Work required
Whenever a line of the entries below holds the string "described", copy that line and return it.

Input records
====================
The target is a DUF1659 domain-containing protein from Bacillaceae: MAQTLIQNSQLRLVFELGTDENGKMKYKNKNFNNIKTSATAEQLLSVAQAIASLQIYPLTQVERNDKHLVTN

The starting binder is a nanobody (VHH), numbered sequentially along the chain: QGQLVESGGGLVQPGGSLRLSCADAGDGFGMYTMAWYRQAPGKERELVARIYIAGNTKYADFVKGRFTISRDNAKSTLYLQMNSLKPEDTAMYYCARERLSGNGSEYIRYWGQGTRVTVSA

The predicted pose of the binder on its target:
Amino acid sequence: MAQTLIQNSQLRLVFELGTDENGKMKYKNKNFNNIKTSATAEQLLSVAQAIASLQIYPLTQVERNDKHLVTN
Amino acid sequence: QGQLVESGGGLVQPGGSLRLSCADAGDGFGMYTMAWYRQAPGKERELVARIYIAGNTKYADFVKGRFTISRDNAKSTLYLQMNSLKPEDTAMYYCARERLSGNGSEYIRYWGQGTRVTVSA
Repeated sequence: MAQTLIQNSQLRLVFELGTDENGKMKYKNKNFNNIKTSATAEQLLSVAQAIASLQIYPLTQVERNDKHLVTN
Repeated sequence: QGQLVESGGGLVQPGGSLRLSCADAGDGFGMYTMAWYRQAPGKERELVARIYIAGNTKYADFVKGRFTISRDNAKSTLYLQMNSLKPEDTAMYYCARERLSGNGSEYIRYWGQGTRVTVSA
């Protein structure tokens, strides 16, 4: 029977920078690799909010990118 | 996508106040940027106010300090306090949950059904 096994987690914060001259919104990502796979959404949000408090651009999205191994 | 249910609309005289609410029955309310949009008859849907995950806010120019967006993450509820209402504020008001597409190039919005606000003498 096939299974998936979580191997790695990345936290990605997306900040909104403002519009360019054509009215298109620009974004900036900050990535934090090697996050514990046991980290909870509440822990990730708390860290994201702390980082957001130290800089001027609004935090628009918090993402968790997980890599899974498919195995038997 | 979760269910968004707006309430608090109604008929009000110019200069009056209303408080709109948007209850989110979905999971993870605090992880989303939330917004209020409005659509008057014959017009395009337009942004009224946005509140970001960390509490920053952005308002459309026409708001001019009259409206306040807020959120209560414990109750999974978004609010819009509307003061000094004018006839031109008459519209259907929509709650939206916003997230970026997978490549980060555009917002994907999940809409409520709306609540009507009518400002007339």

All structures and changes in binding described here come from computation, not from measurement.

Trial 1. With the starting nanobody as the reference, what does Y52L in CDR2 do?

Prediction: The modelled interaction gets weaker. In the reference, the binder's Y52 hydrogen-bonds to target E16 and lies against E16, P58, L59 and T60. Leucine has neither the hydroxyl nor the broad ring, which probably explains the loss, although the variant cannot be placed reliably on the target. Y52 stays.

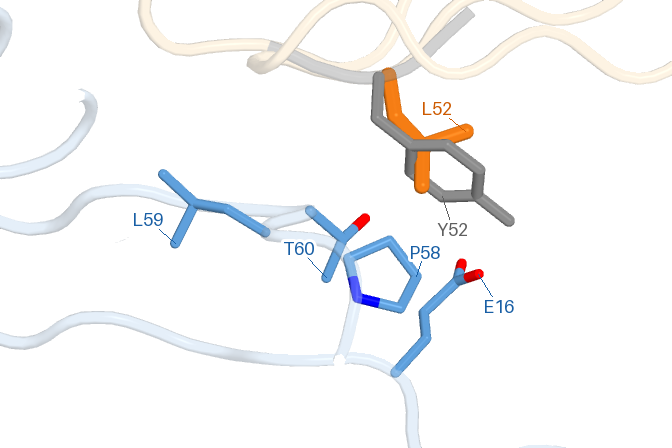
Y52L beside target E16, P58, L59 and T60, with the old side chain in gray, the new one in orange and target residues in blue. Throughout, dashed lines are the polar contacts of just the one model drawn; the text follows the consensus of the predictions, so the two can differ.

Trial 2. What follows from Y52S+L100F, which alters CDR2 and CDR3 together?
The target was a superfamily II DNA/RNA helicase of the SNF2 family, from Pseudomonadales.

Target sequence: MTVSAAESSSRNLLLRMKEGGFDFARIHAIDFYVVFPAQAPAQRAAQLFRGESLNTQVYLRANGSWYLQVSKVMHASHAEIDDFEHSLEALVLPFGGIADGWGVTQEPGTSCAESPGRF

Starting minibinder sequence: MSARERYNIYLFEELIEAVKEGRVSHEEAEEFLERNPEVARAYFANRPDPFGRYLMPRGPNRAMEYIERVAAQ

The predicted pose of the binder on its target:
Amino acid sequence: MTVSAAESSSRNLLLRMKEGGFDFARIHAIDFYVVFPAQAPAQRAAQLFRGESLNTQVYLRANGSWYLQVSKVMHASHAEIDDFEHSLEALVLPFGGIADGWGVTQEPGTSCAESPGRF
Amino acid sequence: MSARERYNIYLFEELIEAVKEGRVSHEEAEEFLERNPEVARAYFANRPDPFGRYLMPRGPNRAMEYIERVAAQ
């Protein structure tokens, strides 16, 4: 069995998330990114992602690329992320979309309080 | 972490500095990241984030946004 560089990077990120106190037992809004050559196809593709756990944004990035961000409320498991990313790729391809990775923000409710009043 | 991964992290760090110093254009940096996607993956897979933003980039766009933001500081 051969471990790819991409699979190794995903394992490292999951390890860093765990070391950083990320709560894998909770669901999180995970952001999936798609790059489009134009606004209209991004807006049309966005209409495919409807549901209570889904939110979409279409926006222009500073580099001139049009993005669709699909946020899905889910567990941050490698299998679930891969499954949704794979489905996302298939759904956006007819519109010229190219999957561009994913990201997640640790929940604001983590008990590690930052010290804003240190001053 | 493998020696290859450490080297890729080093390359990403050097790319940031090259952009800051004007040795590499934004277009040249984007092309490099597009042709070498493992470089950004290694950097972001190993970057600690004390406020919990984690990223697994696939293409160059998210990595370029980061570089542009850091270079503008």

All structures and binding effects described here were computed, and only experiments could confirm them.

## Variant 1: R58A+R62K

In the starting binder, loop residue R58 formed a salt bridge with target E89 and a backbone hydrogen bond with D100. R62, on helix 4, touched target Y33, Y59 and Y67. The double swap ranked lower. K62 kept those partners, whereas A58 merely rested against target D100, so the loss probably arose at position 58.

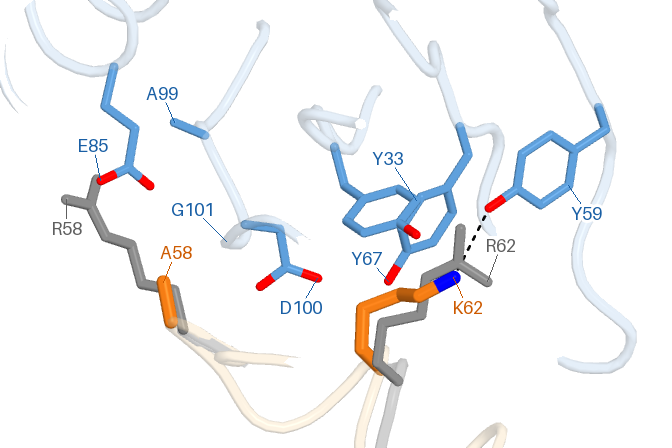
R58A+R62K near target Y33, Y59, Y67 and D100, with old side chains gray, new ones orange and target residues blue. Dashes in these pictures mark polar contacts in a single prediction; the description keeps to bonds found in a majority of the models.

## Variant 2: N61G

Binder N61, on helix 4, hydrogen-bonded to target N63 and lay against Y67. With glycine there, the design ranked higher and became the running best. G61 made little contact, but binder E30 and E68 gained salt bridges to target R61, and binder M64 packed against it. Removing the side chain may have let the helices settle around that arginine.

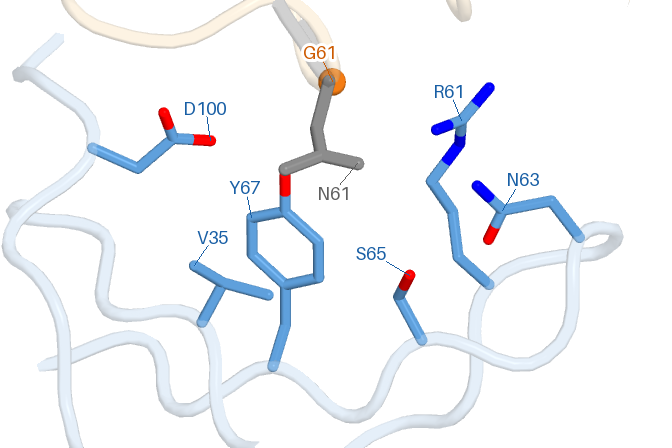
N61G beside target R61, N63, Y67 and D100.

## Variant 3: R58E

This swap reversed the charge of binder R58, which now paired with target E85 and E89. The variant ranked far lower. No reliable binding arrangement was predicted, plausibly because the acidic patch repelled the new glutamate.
====================
Final answer
All structures and changes in binding described here come from computation, not from measurement.
All structures and binding effects described here were computed, and only experiments could confirm them.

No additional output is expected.